[Records contained in a dataset]
-----

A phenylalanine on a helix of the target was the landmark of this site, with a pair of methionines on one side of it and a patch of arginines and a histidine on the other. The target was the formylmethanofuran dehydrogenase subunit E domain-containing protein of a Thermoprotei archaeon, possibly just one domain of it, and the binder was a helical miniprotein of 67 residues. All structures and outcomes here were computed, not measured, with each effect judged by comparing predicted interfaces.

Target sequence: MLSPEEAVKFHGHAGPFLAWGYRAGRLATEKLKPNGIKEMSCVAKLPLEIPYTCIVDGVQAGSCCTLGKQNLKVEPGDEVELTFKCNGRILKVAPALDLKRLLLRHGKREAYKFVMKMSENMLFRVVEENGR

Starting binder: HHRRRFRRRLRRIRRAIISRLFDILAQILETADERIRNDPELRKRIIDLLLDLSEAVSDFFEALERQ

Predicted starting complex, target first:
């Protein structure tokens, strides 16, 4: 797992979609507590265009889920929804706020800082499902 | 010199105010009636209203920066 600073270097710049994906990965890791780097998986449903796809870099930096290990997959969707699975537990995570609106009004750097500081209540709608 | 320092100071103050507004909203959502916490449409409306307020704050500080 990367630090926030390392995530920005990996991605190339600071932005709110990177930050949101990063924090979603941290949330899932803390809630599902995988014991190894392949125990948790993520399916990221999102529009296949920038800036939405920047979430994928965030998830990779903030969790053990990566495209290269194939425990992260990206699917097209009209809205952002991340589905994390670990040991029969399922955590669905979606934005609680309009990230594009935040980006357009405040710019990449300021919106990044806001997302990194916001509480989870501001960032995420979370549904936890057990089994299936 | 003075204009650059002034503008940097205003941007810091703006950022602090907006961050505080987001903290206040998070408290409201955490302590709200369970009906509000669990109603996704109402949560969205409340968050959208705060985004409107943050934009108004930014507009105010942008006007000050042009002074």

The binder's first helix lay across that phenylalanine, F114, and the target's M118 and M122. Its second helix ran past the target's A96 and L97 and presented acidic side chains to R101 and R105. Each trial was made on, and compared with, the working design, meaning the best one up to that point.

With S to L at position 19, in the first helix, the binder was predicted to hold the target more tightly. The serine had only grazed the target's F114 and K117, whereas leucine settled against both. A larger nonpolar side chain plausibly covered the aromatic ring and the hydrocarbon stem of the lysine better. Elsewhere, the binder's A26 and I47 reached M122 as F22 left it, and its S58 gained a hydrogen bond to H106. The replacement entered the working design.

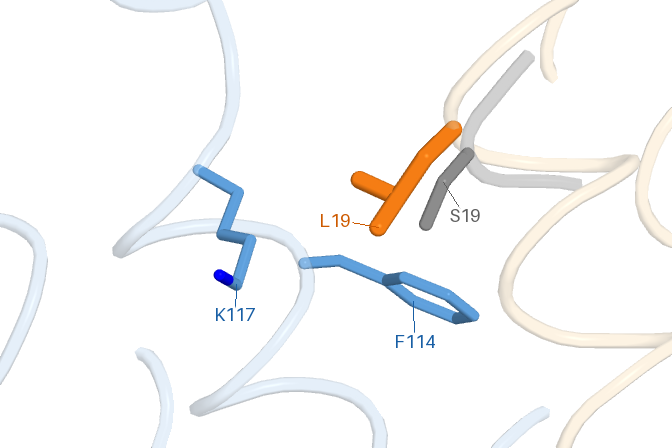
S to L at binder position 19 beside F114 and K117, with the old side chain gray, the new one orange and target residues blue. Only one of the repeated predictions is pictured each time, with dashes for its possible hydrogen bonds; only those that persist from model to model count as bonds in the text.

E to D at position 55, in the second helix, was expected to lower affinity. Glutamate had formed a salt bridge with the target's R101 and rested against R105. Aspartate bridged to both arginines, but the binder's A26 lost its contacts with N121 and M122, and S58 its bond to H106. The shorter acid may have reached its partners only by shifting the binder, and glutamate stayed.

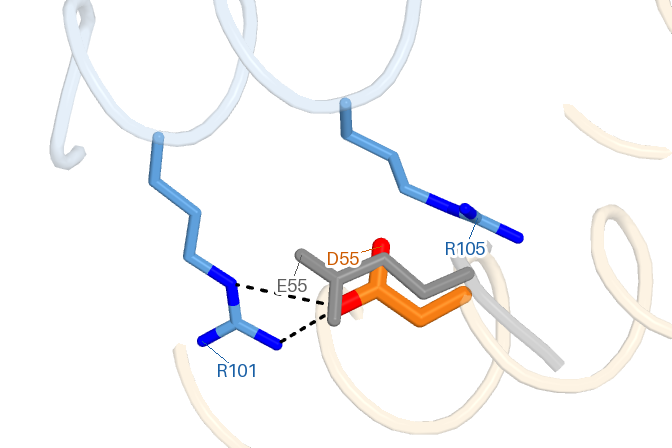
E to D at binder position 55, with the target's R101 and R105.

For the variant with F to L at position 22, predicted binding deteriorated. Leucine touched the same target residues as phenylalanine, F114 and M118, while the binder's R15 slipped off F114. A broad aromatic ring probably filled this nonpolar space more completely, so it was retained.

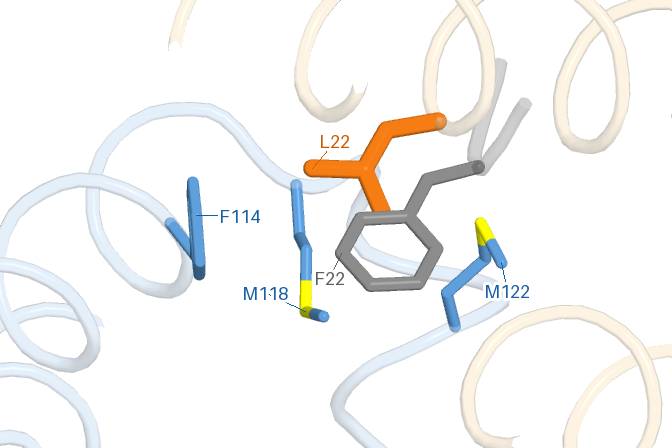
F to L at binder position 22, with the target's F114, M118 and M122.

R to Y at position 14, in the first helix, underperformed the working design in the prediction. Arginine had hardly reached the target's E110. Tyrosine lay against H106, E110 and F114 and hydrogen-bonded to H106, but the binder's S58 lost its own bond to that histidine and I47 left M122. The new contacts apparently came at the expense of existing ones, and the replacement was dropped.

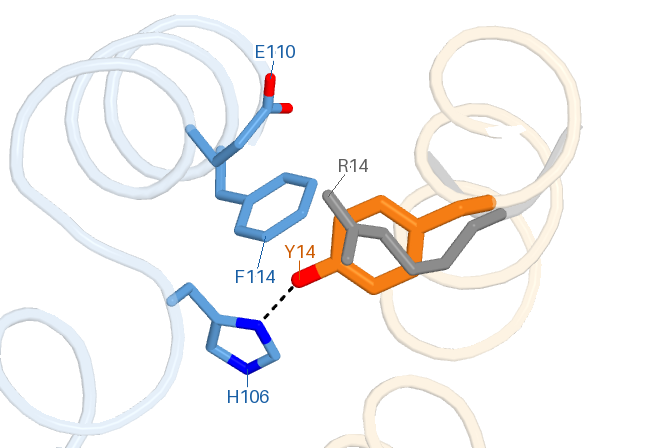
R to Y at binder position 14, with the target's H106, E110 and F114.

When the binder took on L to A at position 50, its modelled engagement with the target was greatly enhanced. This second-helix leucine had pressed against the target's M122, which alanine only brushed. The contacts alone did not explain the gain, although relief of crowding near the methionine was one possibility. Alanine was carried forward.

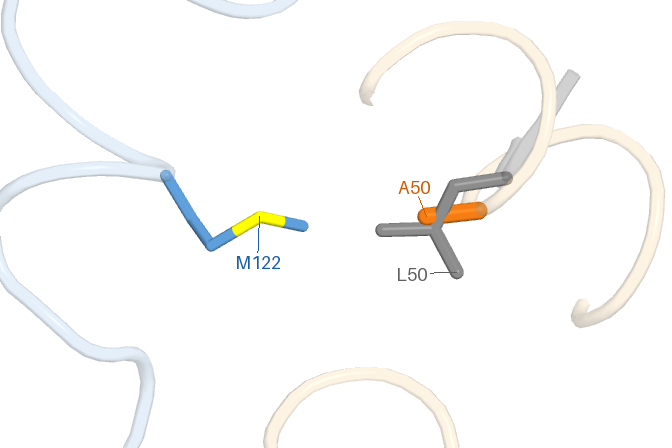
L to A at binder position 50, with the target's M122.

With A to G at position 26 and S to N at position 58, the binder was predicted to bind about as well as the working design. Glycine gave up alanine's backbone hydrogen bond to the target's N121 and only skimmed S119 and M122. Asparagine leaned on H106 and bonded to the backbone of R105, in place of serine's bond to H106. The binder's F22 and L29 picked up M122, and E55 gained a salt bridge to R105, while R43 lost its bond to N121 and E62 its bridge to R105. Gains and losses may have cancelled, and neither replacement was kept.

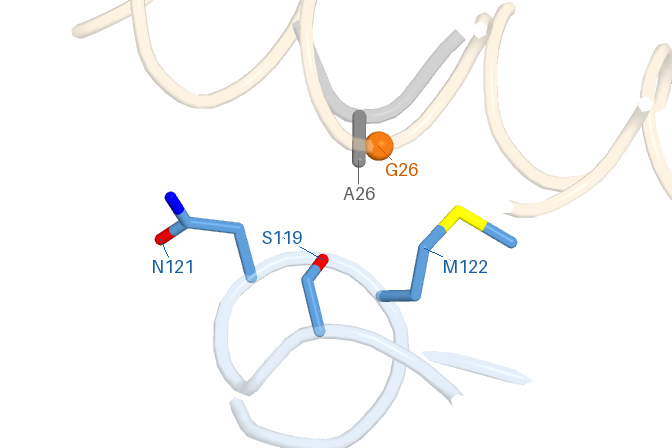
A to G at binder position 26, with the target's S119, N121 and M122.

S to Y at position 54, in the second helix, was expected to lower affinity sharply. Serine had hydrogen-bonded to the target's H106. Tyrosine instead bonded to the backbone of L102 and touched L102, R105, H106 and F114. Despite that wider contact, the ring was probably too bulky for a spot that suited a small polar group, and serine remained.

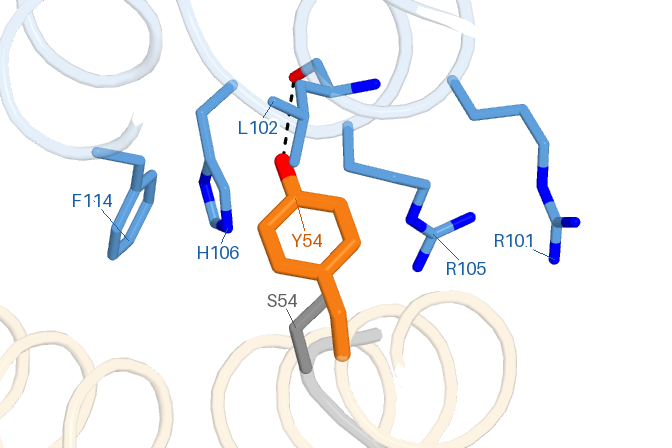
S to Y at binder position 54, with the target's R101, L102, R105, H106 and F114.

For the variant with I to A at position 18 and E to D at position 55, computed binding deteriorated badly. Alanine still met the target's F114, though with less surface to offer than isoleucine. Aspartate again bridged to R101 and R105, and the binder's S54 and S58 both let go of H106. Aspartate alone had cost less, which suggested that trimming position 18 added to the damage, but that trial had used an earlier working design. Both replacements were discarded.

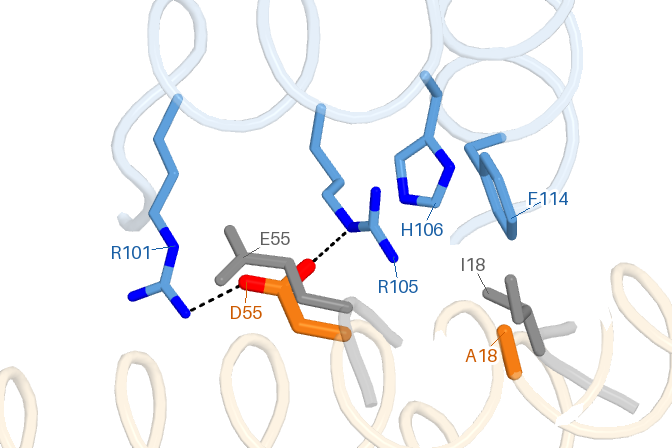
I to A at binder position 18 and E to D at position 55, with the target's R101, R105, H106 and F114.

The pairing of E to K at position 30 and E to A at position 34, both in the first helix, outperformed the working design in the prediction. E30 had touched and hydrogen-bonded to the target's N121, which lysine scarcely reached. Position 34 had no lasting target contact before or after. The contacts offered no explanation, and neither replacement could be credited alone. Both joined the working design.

-----

_Work instructions_. Which lines above hold the string "nonpolar"? Please copy all of them.

_Answer to the problem_.
With S to L at position 19, in the first helix, the binder was predicted to hold the target more tightly. The serine had only grazed the target's F114 and K117, whereas leucine settled against both. A larger nonpolar side chain plausibly covered the aromatic ring and the hydrocarbon stem of the lysine better. Elsewhere, the binder's A26 and I47 reached M122 as F22 left it, and its S58 gained a hydrogen bond to H106. The replacement entered the working design.
For the variant with F to L at position 22, predicted binding deteriorated. Leucine touched the same target residues as phenylalanine, F114 and M118, while the binder's R15 slipped off F114. A broad aromatic ring probably filled this nonpolar space more completely, so it was retained.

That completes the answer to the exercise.